Las nuevas generaciones se levantarán como jueces de nuestra derrota si hemos hablado de la paz, pero no la hemos realizado con nuestras acciones entre los pueblos de la tierra. ¿Cómo podemos hablar de paz mientras construimos nuevas y formidables armas de guerra? ¿Cómo podemos hablar de paz mientras justificamos determinadas acciones espurias con discursos de discriminación y de odio?
Estoy convencido de que la paz no es más que un "sonido de palabras" si no se funda en la verdad, si no se construye de acuerdo con la justicia, si no está vivificada y completada por la caridad, y si no se realiza en la libertad (cf. S. Juan XXIII, Carta enc. Pacem in terris, 37).
La construcción de la paz en la verdad y en la justicia significa reconocer que «son muchas y muy grandes las diferencias entre los hombres en ciencia, virtud, inteligencia y bienes materiales» (ibíd., 87), lo cual jamás puede justificar el propósito de imponer a los demás los propios intereses particulares. Por el contrario, todo esto constituye una fuente de mayor responsabilidad y respeto. Asimismo, las comunidades políticas, que legítimamente pueden diferir entre sí en términos de cultura o desarrollo económico, están llamadas a comprometerse a trabajar «por el progreso común», por el bien de todos (ibíd., 88).

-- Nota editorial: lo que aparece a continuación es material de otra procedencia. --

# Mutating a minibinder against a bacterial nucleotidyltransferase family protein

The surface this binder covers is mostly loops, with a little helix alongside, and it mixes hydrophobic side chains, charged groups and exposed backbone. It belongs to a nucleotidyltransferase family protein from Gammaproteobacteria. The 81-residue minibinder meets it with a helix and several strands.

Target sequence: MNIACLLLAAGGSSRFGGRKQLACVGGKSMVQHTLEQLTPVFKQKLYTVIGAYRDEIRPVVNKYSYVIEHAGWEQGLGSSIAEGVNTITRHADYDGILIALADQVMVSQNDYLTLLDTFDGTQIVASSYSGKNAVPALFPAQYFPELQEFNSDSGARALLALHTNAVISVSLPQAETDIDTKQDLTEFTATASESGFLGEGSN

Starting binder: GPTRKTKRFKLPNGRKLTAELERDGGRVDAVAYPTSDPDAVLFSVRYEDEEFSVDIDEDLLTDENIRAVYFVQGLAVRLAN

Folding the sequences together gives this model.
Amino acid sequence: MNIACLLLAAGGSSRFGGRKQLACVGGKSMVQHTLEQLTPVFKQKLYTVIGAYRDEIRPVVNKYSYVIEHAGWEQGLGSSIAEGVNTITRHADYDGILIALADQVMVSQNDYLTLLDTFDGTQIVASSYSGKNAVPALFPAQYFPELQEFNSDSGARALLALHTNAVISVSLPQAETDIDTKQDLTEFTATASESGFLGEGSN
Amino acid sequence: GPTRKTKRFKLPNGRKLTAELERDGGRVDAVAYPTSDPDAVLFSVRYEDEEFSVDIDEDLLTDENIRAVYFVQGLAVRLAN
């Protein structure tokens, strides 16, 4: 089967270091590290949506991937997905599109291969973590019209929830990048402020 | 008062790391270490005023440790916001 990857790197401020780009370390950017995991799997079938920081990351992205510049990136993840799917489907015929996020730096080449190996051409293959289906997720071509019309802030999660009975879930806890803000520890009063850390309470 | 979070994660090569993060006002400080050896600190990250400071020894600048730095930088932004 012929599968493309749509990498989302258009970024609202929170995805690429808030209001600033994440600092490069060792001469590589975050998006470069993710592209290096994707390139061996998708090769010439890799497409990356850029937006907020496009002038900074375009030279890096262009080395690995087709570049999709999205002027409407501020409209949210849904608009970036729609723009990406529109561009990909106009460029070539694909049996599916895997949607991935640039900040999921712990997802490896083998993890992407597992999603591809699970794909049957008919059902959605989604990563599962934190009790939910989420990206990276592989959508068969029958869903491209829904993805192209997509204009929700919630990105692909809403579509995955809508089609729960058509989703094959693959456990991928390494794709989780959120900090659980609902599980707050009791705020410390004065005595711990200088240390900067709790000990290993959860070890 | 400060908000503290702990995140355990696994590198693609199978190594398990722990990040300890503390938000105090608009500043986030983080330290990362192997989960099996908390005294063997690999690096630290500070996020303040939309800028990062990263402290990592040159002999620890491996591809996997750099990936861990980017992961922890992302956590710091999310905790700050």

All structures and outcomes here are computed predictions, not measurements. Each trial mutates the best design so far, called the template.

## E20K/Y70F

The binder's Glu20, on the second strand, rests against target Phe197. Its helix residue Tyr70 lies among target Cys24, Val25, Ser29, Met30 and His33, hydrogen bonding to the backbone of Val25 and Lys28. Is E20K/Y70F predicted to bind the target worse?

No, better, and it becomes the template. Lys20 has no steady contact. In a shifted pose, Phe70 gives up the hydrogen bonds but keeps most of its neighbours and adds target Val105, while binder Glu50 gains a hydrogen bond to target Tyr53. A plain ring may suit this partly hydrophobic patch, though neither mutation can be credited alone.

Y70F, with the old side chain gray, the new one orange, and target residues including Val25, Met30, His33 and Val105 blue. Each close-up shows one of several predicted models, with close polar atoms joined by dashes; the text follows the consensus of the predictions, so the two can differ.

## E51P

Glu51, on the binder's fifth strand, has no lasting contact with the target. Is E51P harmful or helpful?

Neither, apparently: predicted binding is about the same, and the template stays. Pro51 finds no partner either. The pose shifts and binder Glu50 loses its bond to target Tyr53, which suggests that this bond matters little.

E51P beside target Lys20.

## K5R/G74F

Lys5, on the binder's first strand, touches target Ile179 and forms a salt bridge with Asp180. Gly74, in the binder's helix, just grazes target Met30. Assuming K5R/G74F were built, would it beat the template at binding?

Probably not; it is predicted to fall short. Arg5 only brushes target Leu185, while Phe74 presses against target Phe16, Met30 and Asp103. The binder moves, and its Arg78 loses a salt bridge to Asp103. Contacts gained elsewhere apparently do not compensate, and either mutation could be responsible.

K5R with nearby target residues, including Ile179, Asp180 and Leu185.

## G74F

De hecho, si realmente queremos construir una sociedad más justa y segura, debemos dejar que las armas caigan de nuestras manos: «No es posible amar con armas ofensivas en las manos» (S. Pablo VI, Discurso a las Naciones Unidas, 4 octubre 1965, 10). Cuando nos entregamos a la lógica de las armas y nos alejamos del ejercicio del diálogo, nos olvidamos trágicamente de que las armas, antes incluso de causar víctimas y ruinas, tienen la capacidad de provocar pesadillas, «exigen enormes gastos, detienen los proyectos de solidaridad y de trabajo útil, alteran la psicología de los pueblos» (ibíd.).